I had dinner with a long-lost friend a few years ago. As I have experienced before and since, such reunions are exciting in anticipation and satisfying in the shared memories but do not typically demand a sequel. The lack of further dinners is relevant to explain why I never got the chance to follow up on the most salient point in the evening, which arose from the following anecdote. Why exactly she related this story to me, I can’t remember, but she told me that her daughter was on the verge of buying a house in the northwest, where she resides, but absolutely could not do so because there were some cows that lived very close by on the other side of a shared fence. The rural nature of the property appealed, but the problem was that she knew that inevitably the cows would be taken for slaughter and would no longer be there. Her daughter would find the daily reminder posed by their absence disturbing. I was quite impressed that her daughter was sensitive to the realities of farmed animals –that even those who live in the best of bucolic settings exist as a commodity and face the stock truck ride to the slaughterhouse, complete with all the terror that hell could ever hope to mimic.
The waiter appeared as if on cue after the conclusion of this story and took our order. With god as my witness, and I would not have the nerve to make this up, she ordered steak. First, she asked if I minded. I did not eat meat and must have expressed that to her or else she would not have asked my permission, but I was so flabbergasted that I did not know what to say, other than to mumble something about ordering what she wanted. Now, I would react differently. Now, I would suggest that her ordering steak was incongruous with the concern for the cow, which, by the way, was not just her daughter’s sentiment but also her own. I would ask with genuine interest how someone could care for one cow and eat another. I missed an opportunity to encourage a meat eater to face her food.

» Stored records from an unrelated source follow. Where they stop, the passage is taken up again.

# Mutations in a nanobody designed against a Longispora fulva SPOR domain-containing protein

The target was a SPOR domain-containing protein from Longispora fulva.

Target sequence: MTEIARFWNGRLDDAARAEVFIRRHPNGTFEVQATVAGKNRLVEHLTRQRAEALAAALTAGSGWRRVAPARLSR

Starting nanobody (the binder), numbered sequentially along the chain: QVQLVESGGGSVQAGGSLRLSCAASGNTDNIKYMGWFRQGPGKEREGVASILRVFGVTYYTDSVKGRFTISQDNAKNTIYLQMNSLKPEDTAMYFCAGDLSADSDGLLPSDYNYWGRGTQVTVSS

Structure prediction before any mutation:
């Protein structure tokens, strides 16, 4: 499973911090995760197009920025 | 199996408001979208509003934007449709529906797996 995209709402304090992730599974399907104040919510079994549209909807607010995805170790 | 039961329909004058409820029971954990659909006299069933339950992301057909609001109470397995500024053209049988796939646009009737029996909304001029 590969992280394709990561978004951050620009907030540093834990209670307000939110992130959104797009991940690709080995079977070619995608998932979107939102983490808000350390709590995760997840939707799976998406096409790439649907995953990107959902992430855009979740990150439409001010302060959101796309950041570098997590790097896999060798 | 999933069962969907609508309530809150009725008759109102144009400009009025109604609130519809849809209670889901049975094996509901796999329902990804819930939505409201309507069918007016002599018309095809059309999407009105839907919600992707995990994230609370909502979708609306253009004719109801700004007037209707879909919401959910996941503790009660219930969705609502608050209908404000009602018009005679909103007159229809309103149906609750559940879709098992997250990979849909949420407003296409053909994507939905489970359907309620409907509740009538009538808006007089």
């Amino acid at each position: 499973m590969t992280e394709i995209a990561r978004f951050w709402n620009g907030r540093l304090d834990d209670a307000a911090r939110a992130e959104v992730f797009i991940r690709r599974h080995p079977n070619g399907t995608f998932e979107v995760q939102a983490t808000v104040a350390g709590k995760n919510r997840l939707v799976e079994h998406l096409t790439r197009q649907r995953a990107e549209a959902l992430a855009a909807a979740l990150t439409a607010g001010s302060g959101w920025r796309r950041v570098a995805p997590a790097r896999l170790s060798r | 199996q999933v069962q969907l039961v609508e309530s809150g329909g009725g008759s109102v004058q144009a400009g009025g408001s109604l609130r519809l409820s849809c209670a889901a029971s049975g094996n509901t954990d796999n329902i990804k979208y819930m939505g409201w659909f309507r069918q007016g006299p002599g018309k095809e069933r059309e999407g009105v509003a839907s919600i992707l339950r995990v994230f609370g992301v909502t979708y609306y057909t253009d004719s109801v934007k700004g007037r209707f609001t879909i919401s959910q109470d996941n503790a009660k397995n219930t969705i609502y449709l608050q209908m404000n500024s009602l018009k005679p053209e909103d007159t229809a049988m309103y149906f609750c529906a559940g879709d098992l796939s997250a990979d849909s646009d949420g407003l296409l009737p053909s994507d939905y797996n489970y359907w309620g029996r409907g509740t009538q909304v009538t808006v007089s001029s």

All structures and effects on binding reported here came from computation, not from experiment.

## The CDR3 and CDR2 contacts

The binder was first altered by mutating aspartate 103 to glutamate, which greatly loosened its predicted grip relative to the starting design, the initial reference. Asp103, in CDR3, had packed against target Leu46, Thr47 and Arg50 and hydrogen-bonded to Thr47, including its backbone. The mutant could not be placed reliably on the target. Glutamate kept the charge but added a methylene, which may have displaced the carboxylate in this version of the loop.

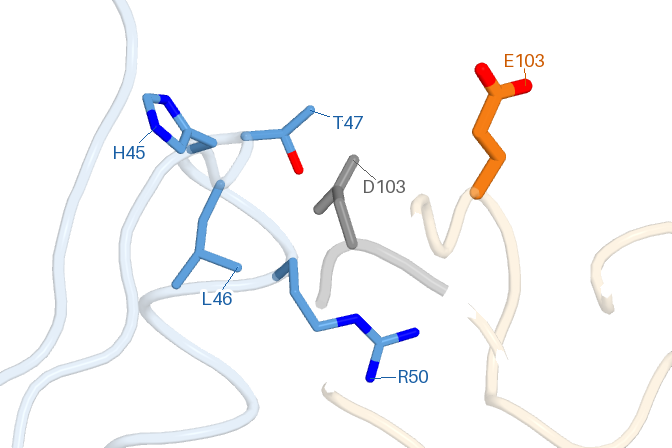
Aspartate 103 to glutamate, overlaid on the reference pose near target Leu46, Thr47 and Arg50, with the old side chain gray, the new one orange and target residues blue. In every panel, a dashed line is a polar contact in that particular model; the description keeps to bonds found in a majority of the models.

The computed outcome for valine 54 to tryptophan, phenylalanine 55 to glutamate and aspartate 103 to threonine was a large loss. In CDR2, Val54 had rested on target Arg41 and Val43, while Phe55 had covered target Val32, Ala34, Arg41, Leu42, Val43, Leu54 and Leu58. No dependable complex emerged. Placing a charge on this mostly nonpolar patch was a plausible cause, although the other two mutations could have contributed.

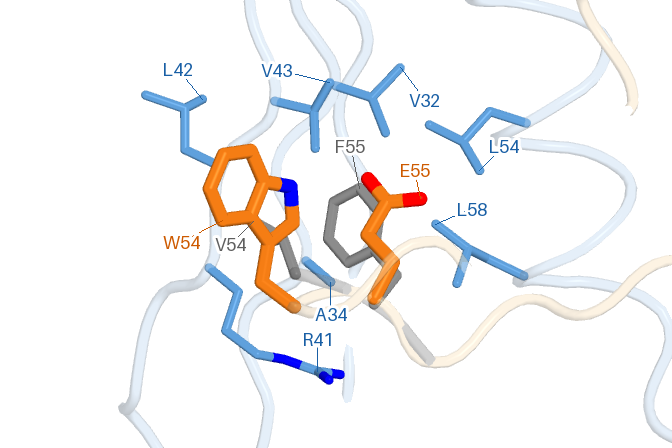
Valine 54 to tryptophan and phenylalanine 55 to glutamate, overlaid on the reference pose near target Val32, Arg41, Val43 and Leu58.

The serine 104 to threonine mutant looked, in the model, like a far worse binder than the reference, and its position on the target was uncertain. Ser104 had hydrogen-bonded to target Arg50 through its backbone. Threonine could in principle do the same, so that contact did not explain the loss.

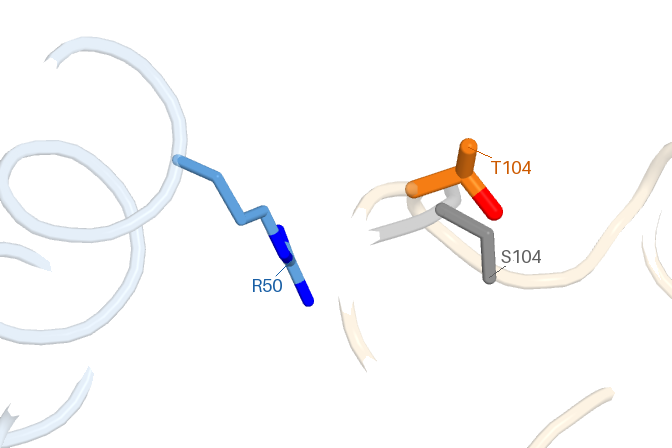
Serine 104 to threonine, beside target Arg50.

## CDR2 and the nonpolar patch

She is not the worst offender when it comes to the hypocrisy of “loving animals” on the one hand and eating them on the other (the culmination of much suffering to the animal and in many cases its companions, not to mention loss of life). The category of the worst hypocrite goes to those who hold themselves out as scientists of some sort, who have studied animals and have concluded with much fanfare that lo and behold animals too have thoughts, social bonds, emotions, and are way smarter than “we” ever thought, yet they still relish a good piece of animal flesh to chew. Such scientists have found yet another way to exploit animals—this time for their professional aggrandizement. When called out on the disconnect, they reveal a stunning lack of thought, responding like robots programmed with certain data: we eat animals, that is what we do. If they are uncomfortable with a mindless answer like that, then, even worse, they indulge in a pseudo-scientific response: “I have seen a lot of predation in nature, so I am part of that circle of life.” How facile is this statement, let me count the ways: not all animals are predators, so if you are looking to nature for an example, why choose the lion over the giraffe? And if you align yourself with the lion, please don’t insult that creature who has to kill in order to survive by comparing it to yourself or the mighty modern-day hunter. No one could say with any honesty that he has to kill deer to survive; probably step one of a hunting we go is a stop off at McDonald’s to maintain that paunch. Now let us strain our credulity to the max and consider how predation in nature bears any resemblance to the farm — to the crates of confined chickens, the cruelly immobilized pigs, the mutilated turkeys, the transport truck to the slaughter house. I think the pseudo-scientists next area of study should be animal behavior when animals are separated from their young prematurely, when they lose their mind from overcrowding and confinement, when they confront the confusion of suddenly finding themselves crammed onto a truck, and when they hear, smell, and see death.